風飄絮聽了都不免一驚又一驚,在她羽翼下的人離開了她也有主見,這些點子連她都愣然。南宮碧落那裡也讓她內疚,她過往造成的業果卻是南宮碧落在承受。「嫣然,你們為我的心是好的,但還是停下吧,沒必要這樣做。」
「我覺得有必要,紙終是包不住火,萬一你沒死的事暴露了,甚至連落腳的地方都被知曉。至少朝廷會因為這些導向對你手下留情,而江湖人也不敢惹少林,這才是我們目的,你也放心我們都有注意,沒有直接點明主人公就是你,也都是影射化用,畢竟不會想有人打攪你。你忘了琳琅連竇娥和崔鶯鶯的故事都能攪在一起說,相信她吧。我去京城的時候可能被人聽到了你的事,還好琳琅點子多早有主意,我覺得挺好。」
風飄絮搖頭,還是覺得不妥。
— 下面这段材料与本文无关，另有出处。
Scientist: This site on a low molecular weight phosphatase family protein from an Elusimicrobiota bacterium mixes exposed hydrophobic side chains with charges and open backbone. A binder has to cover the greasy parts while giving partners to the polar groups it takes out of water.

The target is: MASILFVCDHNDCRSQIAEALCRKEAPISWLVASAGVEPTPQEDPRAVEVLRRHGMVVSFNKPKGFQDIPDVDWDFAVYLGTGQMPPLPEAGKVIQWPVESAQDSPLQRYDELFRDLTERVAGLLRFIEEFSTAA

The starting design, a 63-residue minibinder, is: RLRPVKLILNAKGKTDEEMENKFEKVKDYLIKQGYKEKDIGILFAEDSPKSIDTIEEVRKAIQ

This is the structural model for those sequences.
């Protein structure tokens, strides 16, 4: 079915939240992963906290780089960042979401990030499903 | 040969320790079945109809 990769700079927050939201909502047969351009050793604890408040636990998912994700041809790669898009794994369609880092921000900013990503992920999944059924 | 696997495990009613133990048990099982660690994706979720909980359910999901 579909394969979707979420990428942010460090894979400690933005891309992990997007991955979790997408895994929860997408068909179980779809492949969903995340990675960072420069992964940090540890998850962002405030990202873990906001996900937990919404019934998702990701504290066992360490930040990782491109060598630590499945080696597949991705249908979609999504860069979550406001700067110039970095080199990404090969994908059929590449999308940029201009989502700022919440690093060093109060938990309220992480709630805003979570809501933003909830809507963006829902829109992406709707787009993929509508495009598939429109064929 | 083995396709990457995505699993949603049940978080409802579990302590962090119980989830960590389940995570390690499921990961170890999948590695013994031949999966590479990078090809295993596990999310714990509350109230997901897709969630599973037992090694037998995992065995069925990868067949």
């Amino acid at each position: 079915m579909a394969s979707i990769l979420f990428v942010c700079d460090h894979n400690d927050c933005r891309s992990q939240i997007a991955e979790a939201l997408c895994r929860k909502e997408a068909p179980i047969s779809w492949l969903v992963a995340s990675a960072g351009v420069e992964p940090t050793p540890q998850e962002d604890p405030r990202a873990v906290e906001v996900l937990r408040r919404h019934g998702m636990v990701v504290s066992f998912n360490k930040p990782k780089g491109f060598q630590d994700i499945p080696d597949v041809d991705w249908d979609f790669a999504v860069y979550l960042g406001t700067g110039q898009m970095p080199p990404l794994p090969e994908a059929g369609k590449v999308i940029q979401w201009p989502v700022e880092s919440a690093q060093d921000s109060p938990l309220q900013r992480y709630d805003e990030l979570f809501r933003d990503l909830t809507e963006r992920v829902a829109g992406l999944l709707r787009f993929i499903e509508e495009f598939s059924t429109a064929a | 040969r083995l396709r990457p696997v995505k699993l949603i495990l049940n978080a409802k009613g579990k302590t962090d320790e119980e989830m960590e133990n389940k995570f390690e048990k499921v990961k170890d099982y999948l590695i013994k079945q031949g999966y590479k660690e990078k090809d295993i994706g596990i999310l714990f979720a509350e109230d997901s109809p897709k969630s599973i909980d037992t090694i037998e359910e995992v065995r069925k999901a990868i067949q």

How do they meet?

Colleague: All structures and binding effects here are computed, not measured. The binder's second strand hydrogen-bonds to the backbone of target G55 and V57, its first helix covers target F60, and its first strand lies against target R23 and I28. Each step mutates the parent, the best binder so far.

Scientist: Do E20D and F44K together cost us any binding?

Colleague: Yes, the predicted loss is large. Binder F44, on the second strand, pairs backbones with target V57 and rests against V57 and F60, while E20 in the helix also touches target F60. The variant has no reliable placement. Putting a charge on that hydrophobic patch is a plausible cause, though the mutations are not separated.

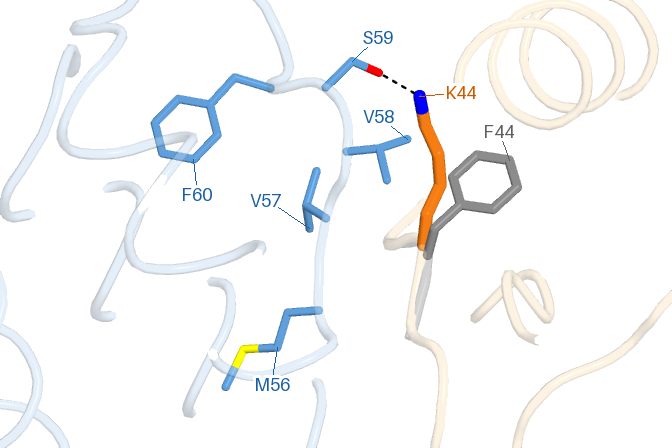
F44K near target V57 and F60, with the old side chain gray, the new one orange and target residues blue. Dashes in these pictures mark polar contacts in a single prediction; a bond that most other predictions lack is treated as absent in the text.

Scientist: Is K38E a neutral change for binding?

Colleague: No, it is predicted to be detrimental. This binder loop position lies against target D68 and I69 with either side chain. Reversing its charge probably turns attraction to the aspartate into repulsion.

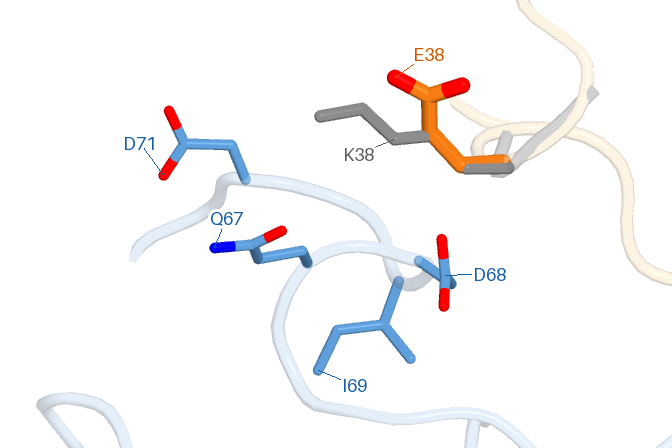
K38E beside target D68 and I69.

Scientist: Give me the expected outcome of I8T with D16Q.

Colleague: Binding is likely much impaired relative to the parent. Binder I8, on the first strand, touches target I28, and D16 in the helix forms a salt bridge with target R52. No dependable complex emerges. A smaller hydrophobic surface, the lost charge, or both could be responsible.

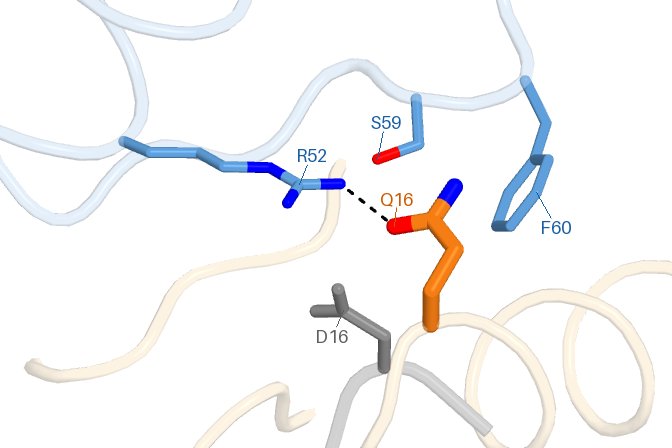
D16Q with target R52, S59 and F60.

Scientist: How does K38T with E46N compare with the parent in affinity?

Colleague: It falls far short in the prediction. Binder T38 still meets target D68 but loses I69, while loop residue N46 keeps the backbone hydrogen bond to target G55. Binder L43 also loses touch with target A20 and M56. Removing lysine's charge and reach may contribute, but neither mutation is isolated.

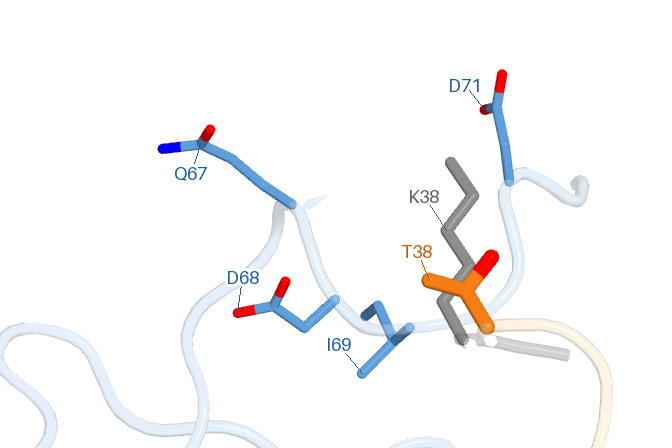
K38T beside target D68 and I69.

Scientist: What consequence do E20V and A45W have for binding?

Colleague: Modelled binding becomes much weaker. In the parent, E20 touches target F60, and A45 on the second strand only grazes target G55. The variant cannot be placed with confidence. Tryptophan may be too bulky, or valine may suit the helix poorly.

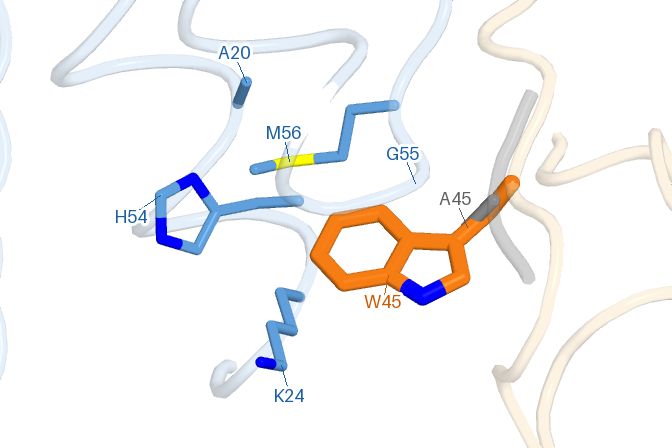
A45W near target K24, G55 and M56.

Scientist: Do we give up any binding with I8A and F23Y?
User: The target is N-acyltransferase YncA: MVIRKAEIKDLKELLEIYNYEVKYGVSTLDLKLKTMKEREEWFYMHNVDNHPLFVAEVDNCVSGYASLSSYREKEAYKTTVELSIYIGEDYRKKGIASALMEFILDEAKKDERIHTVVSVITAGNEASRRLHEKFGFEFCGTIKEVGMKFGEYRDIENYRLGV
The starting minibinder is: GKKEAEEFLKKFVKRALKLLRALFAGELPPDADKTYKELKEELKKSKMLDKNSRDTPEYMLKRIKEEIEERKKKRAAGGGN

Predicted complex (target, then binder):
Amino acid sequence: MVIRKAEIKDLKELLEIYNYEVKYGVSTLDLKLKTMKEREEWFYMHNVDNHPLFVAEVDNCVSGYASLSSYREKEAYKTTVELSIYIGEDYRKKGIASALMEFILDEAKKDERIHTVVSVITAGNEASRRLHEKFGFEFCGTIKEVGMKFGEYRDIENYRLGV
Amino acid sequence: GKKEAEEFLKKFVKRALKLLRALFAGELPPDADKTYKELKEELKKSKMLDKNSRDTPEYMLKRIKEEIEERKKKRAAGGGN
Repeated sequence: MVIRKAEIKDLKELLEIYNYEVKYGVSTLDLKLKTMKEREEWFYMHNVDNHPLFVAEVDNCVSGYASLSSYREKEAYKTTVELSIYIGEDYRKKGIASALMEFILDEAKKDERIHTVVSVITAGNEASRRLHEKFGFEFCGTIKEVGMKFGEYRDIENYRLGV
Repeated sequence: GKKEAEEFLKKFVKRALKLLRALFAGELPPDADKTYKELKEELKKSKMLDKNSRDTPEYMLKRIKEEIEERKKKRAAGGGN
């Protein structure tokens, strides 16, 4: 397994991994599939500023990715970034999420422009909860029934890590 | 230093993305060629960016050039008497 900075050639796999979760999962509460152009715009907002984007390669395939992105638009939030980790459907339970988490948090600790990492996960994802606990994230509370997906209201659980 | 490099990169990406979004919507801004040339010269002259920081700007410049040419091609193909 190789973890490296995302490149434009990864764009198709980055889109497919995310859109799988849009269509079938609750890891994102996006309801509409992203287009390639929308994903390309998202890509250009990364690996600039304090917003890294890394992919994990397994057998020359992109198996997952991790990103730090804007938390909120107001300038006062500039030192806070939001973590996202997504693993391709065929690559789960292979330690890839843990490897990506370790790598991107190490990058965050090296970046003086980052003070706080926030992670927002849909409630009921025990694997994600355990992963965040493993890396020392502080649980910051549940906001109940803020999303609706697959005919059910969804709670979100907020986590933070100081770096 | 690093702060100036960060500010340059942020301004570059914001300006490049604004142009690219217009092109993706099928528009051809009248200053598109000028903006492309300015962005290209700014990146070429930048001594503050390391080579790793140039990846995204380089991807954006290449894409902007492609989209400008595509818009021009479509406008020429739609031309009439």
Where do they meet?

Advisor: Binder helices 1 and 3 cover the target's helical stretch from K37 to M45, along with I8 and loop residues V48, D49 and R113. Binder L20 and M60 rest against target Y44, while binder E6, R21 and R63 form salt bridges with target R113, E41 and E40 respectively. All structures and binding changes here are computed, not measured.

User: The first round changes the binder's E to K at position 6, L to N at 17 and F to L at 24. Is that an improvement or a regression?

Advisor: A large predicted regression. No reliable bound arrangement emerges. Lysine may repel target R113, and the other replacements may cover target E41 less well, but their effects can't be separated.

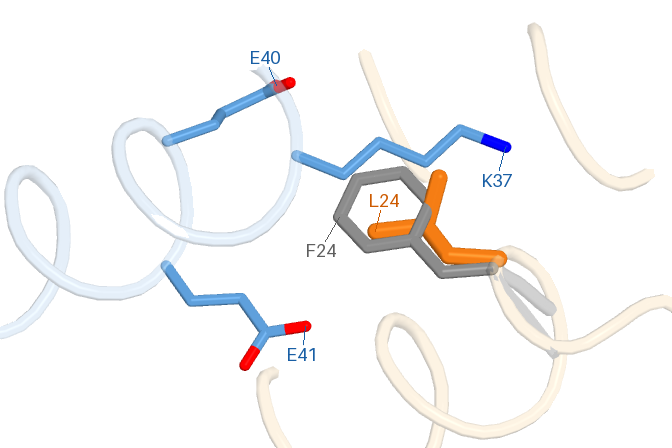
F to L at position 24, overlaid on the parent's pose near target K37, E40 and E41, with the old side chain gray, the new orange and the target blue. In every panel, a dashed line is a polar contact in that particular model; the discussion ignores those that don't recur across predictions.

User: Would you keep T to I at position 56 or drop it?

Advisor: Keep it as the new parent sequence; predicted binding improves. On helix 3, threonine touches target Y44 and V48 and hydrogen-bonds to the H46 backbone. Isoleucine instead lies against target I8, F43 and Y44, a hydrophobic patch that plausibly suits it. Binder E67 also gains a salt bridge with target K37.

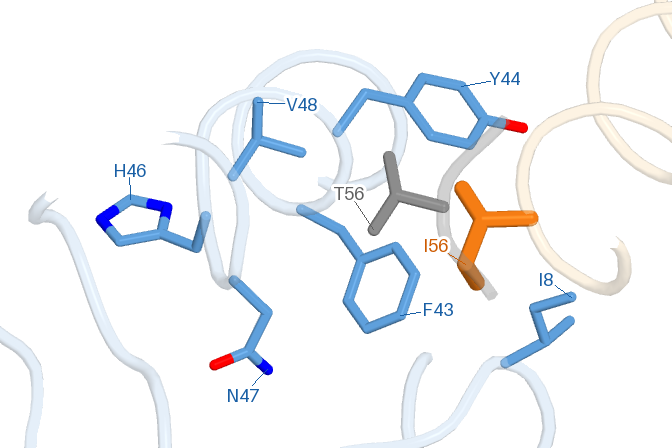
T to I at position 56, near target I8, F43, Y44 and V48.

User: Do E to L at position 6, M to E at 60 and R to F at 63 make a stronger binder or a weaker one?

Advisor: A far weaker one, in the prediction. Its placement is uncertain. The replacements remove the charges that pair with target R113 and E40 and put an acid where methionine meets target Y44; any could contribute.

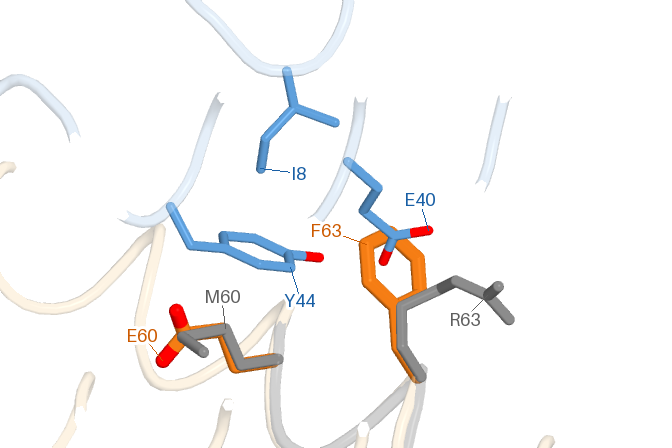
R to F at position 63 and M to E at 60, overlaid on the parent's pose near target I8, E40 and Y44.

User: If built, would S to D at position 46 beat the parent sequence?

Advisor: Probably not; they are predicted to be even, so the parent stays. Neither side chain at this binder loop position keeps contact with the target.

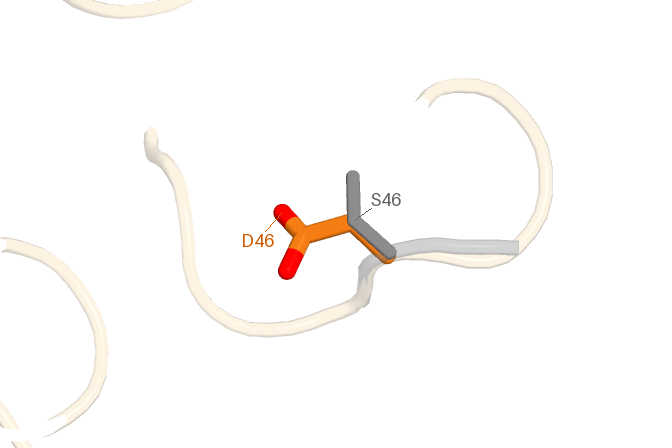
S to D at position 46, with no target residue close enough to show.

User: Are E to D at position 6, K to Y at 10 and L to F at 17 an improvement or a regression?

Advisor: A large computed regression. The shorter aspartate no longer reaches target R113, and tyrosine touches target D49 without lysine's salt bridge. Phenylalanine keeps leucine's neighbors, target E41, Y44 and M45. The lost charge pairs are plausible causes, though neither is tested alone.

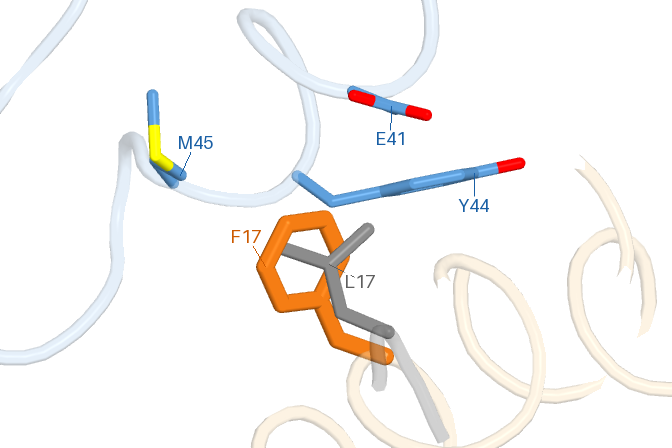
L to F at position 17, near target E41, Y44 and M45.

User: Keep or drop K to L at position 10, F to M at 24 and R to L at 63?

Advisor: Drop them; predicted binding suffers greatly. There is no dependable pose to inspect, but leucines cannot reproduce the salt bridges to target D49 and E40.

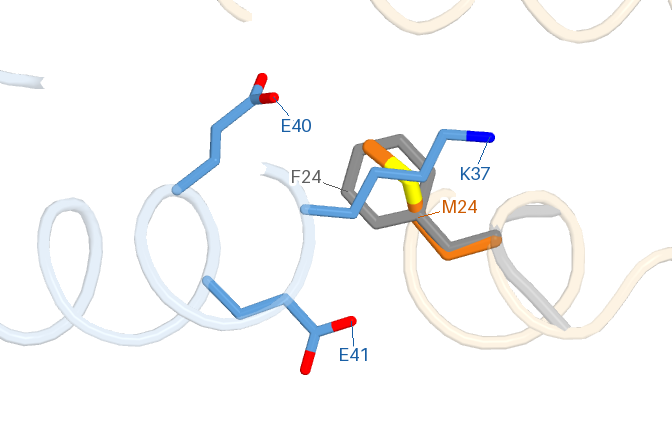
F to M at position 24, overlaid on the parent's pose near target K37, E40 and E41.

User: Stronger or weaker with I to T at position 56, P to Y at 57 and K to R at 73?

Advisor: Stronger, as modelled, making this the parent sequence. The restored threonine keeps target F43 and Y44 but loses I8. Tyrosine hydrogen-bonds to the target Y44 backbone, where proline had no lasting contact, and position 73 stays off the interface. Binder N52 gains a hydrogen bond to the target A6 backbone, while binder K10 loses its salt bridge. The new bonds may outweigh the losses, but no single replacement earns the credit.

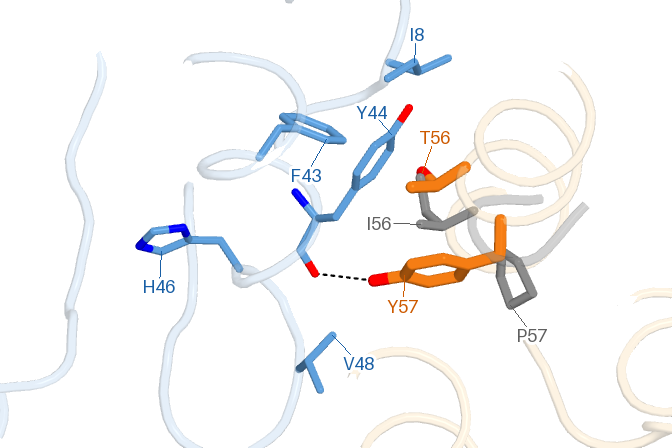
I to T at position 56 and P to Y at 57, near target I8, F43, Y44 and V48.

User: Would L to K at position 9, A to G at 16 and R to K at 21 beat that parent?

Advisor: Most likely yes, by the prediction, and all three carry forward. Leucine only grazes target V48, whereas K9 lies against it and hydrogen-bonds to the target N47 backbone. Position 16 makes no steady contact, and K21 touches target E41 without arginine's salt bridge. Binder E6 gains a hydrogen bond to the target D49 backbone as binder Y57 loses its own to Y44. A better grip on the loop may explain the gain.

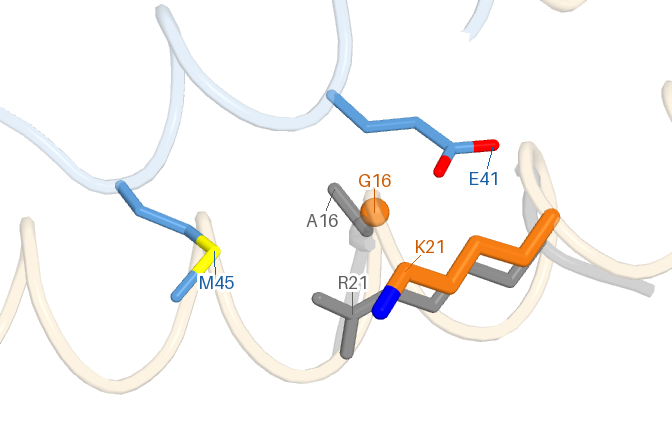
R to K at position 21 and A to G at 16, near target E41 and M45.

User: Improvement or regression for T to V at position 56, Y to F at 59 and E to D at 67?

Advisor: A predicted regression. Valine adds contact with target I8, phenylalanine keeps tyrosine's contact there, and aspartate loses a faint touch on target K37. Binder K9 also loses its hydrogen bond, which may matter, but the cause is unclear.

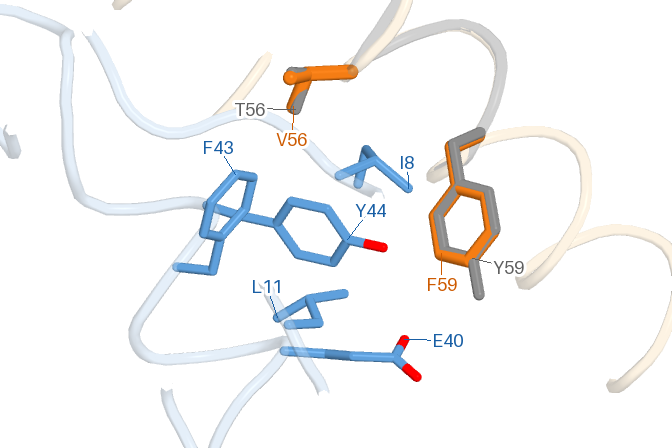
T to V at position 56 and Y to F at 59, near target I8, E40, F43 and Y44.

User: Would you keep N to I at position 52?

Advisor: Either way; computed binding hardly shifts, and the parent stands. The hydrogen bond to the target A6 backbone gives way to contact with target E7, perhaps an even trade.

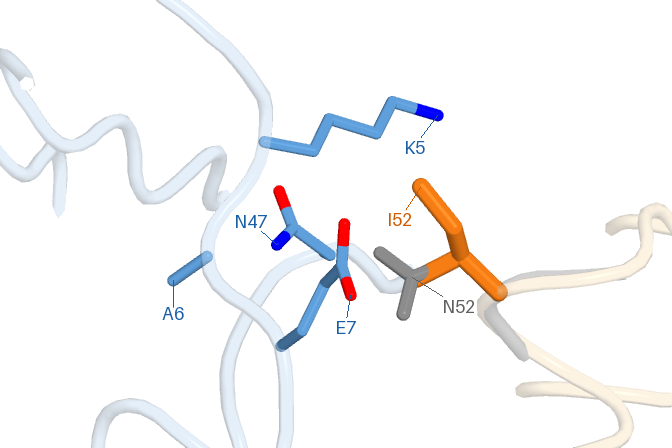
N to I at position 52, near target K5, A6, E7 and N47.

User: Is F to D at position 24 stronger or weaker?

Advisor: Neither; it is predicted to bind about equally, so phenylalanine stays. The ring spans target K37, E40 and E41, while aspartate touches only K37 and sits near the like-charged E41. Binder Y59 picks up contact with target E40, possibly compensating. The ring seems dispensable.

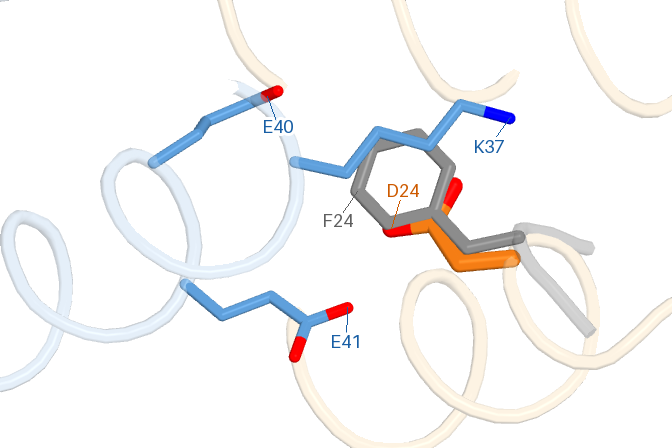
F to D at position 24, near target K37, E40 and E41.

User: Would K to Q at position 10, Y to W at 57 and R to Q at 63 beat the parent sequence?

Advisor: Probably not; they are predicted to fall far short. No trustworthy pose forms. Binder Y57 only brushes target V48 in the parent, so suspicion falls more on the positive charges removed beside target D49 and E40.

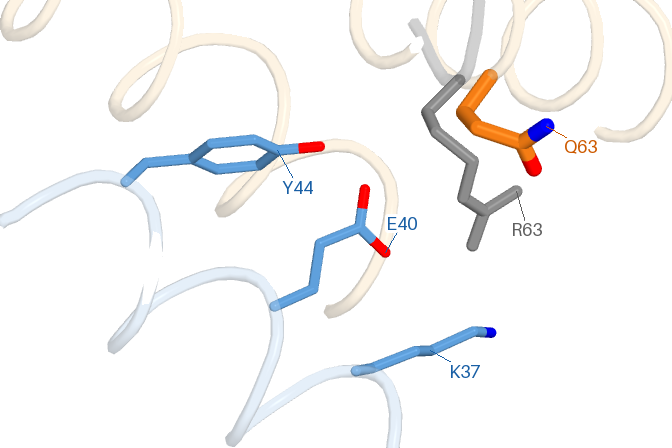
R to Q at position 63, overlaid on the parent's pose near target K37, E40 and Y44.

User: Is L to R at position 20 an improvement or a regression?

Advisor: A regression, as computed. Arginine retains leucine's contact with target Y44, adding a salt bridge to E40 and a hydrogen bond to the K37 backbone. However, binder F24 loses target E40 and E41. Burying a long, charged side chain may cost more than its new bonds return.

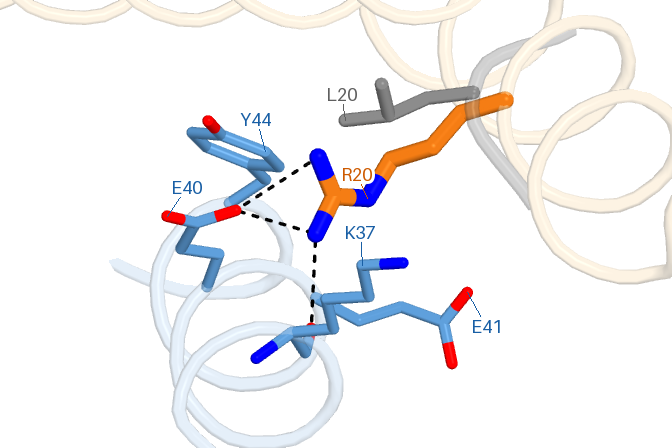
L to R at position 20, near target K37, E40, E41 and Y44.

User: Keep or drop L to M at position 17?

凝煙便又道:「好了,我知道你是擔心南宮碧落,我會讓琳琅收斂的。」
「當真?」
「當真。」才怪。
凝煙慎重點頭,風飄絮也只能狐疑一下。畢竟她現在才是姐妹間的話事人,風飄絮教過她,得權之人要會善用手中權勢,做該做之事,這就是她該做之事,也是她們眼裡的風飄絮。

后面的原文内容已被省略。